▶ **Exercise instructions**
Output the data below exactly as it is, dropping the pictures from your copy.

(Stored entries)

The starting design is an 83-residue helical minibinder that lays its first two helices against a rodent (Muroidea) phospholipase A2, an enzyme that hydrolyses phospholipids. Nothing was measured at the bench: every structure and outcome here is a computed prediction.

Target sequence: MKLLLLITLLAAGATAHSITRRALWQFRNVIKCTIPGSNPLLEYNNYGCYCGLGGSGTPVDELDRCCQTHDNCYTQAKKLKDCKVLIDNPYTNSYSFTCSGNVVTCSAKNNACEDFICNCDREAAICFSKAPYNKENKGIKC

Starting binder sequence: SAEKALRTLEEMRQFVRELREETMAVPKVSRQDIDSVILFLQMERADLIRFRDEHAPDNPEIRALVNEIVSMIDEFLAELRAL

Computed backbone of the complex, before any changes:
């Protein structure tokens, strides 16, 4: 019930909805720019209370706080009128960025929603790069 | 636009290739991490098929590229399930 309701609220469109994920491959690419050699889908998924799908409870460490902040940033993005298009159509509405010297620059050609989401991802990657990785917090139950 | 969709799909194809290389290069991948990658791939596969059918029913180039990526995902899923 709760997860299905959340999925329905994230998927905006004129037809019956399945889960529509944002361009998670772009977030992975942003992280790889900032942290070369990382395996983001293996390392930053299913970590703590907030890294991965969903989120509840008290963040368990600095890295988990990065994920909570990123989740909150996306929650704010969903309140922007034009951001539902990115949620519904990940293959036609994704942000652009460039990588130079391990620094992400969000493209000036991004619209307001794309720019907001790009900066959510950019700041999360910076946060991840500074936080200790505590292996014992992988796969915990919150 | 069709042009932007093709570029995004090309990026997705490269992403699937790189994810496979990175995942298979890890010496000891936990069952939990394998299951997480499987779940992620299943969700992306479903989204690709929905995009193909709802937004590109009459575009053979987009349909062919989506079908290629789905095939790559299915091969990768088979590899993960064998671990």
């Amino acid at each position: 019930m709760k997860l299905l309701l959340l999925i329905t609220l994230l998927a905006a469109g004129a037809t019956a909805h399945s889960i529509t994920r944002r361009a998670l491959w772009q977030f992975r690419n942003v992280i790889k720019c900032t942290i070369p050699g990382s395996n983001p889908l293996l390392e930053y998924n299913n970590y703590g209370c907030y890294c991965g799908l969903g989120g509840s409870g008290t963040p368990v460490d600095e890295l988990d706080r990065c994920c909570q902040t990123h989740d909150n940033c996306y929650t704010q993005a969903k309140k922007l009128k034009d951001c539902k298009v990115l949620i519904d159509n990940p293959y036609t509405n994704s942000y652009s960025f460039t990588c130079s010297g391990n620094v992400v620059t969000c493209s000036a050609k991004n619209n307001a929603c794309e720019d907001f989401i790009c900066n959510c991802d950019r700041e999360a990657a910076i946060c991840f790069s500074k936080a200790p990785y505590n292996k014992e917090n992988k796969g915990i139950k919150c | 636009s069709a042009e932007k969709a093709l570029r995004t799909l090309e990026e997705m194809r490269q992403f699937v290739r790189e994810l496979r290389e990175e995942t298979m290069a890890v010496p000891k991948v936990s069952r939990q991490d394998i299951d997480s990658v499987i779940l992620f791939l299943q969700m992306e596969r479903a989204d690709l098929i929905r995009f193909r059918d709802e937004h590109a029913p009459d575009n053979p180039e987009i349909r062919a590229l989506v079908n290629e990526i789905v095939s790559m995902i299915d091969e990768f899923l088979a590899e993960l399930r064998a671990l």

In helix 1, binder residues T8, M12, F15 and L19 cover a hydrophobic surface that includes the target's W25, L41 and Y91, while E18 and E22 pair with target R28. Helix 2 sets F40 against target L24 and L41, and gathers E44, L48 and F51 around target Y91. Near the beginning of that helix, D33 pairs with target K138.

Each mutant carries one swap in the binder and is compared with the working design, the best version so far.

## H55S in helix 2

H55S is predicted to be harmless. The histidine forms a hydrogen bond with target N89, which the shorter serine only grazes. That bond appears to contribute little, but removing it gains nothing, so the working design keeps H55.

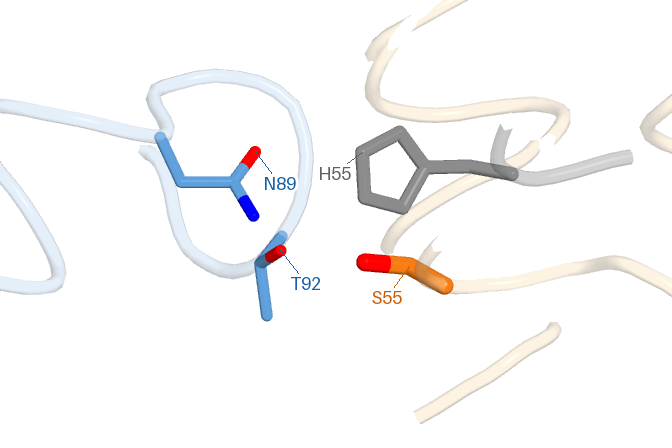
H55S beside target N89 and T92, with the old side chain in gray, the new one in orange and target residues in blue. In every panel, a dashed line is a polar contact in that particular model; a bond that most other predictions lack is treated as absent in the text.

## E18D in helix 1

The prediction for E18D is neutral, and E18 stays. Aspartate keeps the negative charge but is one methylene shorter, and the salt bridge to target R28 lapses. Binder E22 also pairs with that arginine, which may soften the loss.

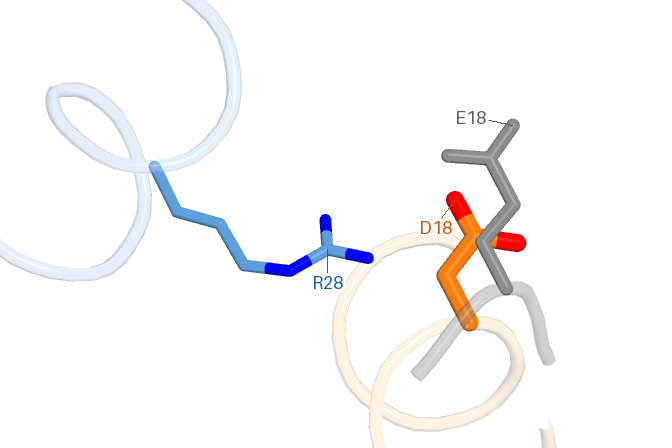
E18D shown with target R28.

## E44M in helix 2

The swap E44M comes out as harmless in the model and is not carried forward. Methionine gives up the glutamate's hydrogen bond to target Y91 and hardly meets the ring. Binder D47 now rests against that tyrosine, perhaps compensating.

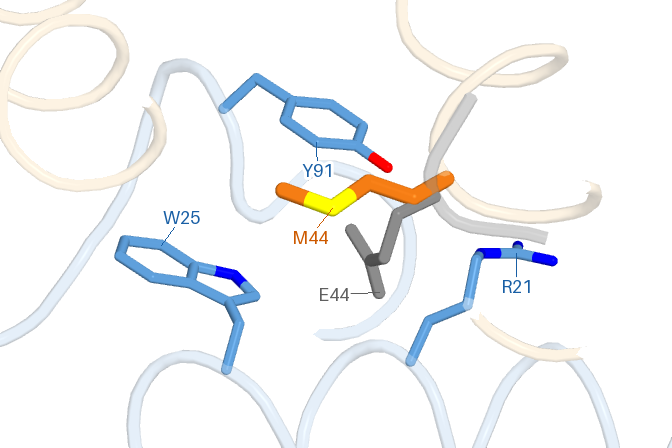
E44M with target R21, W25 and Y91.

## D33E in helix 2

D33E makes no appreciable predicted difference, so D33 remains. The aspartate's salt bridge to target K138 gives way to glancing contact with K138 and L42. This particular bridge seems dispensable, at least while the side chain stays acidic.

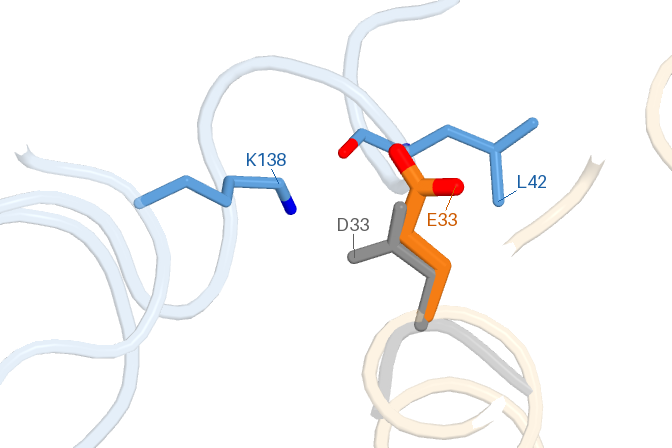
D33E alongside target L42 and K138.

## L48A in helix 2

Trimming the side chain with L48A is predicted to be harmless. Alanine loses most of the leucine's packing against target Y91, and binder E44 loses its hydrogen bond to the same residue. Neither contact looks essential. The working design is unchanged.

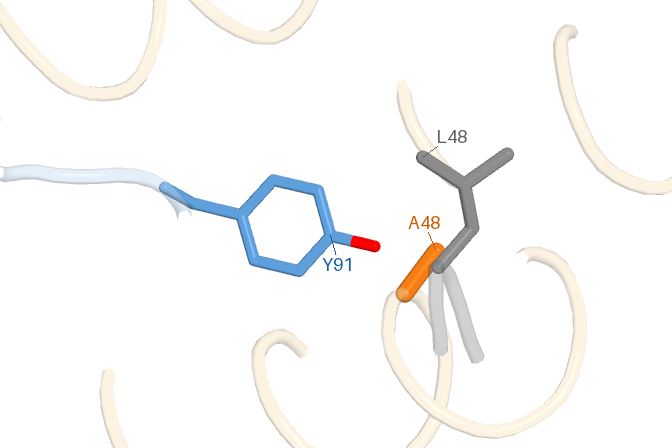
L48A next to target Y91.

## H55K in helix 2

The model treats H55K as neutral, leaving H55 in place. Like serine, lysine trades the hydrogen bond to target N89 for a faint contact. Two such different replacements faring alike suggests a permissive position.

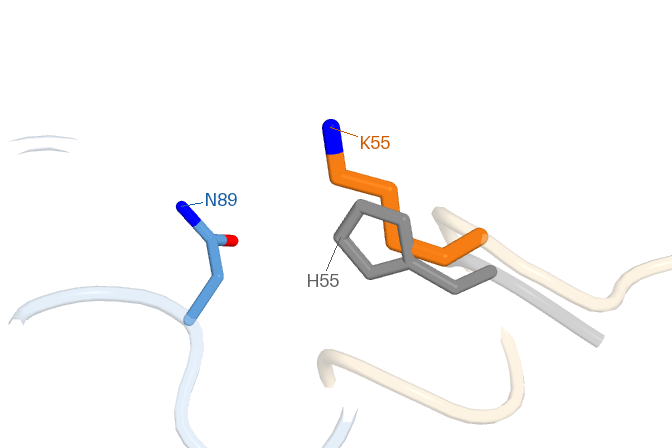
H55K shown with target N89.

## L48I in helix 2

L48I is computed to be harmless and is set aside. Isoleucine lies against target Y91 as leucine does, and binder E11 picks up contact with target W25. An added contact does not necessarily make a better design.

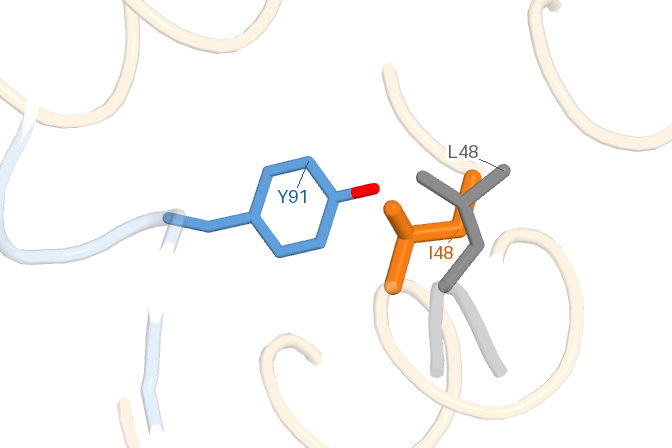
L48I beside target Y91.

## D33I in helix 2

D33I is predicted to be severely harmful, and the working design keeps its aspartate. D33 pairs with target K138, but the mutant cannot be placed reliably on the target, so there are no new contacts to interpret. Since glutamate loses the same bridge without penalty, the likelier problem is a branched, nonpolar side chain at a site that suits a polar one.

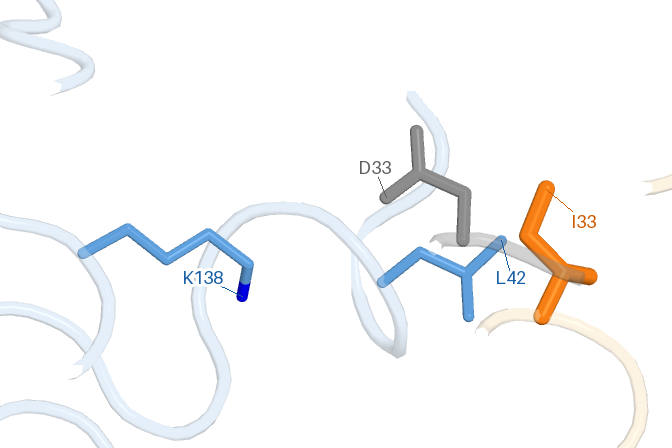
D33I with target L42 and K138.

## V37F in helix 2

▶ **Solution to the problem**
The starting design is an 83-residue helical minibinder that lays its first two helices against a rodent (Muroidea) phospholipase A2, an enzyme that hydrolyses phospholipids. Nothing was measured at the bench: every structure and outcome here is a computed prediction.

Target sequence: MKLLLLITLLAAGATAHSITRRALWQFRNVIKCTIPGSNPLLEYNNYGCYCGLGGSGTPVDELDRCCQTHDNCYTQAKKLKDCKVLIDNPYTNSYSFTCSGNVVTCSAKNNACEDFICNCDREAAICFSKAPYNKENKGIKC

Starting binder sequence: SAEKALRTLEEMRQFVRELREETMAVPKVSRQDIDSVILFLQMERADLIRFRDEHAPDNPEIRALVNEIVSMIDEFLAELRAL

Computed backbone of the complex, before any changes:
């Protein structure tokens, strides 16, 4: 019930909805720019209370706080009128960025929603790069 | 636009290739991490098929590229399930 309701609220469109994920491959690419050699889908998924799908409870460490902040940033993005298009159509509405010297620059050609989401991802990657990785917090139950 | 969709799909194809290389290069991948990658791939596969059918029913180039990526995902899923 709760997860299905959340999925329905994230998927905006004129037809019956399945889960529509944002361009998670772009977030992975942003992280790889900032942290070369990382395996983001293996390392930053299913970590703590907030890294991965969903989120509840008290963040368990600095890295988990990065994920909570990123989740909150996306929650704010969903309140922007034009951001539902990115949620519904990940293959036609994704942000652009460039990588130079391990620094992400969000493209000036991004619209307001794309720019907001790009900066959510950019700041999360910076946060991840500074936080200790505590292996014992992988796969915990919150 | 069709042009932007093709570029995004090309990026997705490269992403699937790189994810496979990175995942298979890890010496000891936990069952939990394998299951997480499987779940992620299943969700992306479903989204690709929905995009193909709802937004590109009459575009053979987009349909062919989506079908290629789905095939790559299915091969990768088979590899993960064998671990």
């Amino acid at each position: 019930m709760k997860l299905l309701l959340l999925i329905t609220l994230l998927a905006a469109g004129a037809t019956a909805h399945s889960i529509t994920r944002r361009a998670l491959w772009q977030f992975r690419n942003v992280i790889k720019c900032t942290i070369p050699g990382s395996n983001p889908l293996l390392e930053y998924n299913n970590y703590g209370c907030y890294c991965g799908l969903g989120g509840s409870g008290t963040p368990v460490d600095e890295l988990d706080r990065c994920c909570q902040t990123h989740d909150n940033c996306y929650t704010q993005a969903k309140k922007l009128k034009d951001c539902k298009v990115l949620i519904d159509n990940p293959y036609t509405n994704s942000y652009s960025f460039t990588c130079s010297g391990n620094v992400v620059t969000c493209s000036a050609k991004n619209n307001a929603c794309e720019d907001f989401i790009c900066n959510c991802d950019r700041e999360a990657a910076i946060c991840f790069s500074k936080a200790p990785y505590n292996k014992e917090n992988k796969g915990i139950k919150c | 636009s069709a042009e932007k969709a093709l570029r995004t799909l090309e990026e997705m194809r490269q992403f699937v290739r790189e994810l496979r290389e990175e995942t298979m290069a890890v010496p000891k991948v936990s069952r939990q991490d394998i299951d997480s990658v499987i779940l992620f791939l299943q969700m992306e596969r479903a989204d690709l098929i929905r995009f193909r059918d709802e937004h590109a029913p009459d575009n053979p180039e987009i349909r062919a590229l989506v079908n290629e990526i789905v095939s790559m995902i299915d091969e990768f899923l088979a590899e993960l399930r064998a671990l």

In helix 1, binder residues T8, M12, F15 and L19 cover a hydrophobic surface that includes the target's W25, L41 and Y91, while E18 and E22 pair with target R28. Helix 2 sets F40 against target L24 and L41, and gathers E44, L48 and F51 around target Y91. Near the beginning of that helix, D33 pairs with target K138.

Each mutant carries one swap in the binder and is compared with the working design, the best version so far.

## H55S in helix 2

H55S is predicted to be harmless. The histidine forms a hydrogen bond with target N89, which the shorter serine only grazes. That bond appears to contribute little, but removing it gains nothing, so the working design keeps H55.

H55S beside target N89 and T92, with the old side chain in gray, the new one in orange and target residues in blue. In every panel, a dashed line is a polar contact in that particular model; a bond that most other predictions lack is treated as absent in the text.

## E18D in helix 1

The prediction for E18D is neutral, and E18 stays. Aspartate keeps the negative charge but is one methylene shorter, and the salt bridge to target R28 lapses. Binder E22 also pairs with that arginine, which may soften the loss.

E18D shown with target R28.

## E44M in helix 2

The swap E44M comes out as harmless in the model and is not carried forward. Methionine gives up the glutamate's hydrogen bond to target Y91 and hardly meets the ring. Binder D47 now rests against that tyrosine, perhaps compensating.

E44M with target R21, W25 and Y91.

## D33E in helix 2

D33E makes no appreciable predicted difference, so D33 remains. The aspartate's salt bridge to target K138 gives way to glancing contact with K138 and L42. This particular bridge seems dispensable, at least while the side chain stays acidic.

D33E alongside target L42 and K138.

## L48A in helix 2

Trimming the side chain with L48A is predicted to be harmless. Alanine loses most of the leucine's packing against target Y91, and binder E44 loses its hydrogen bond to the same residue. Neither contact looks essential. The working design is unchanged.

L48A next to target Y91.

## H55K in helix 2

The model treats H55K as neutral, leaving H55 in place. Like serine, lysine trades the hydrogen bond to target N89 for a faint contact. Two such different replacements faring alike suggests a permissive position.

H55K shown with target N89.

## L48I in helix 2

L48I is computed to be harmless and is set aside. Isoleucine lies against target Y91 as leucine does, and binder E11 picks up contact with target W25. An added contact does not necessarily make a better design.

L48I beside target Y91.

## D33I in helix 2

D33I is predicted to be severely harmful, and the working design keeps its aspartate. D33 pairs with target K138, but the mutant cannot be placed reliably on the target, so there are no new contacts to interpret. Since glutamate loses the same bridge without penalty, the likelier problem is a branched, nonpolar side chain at a site that suits a polar one.

D33I with target L42 and K138.

## V37F in helix 2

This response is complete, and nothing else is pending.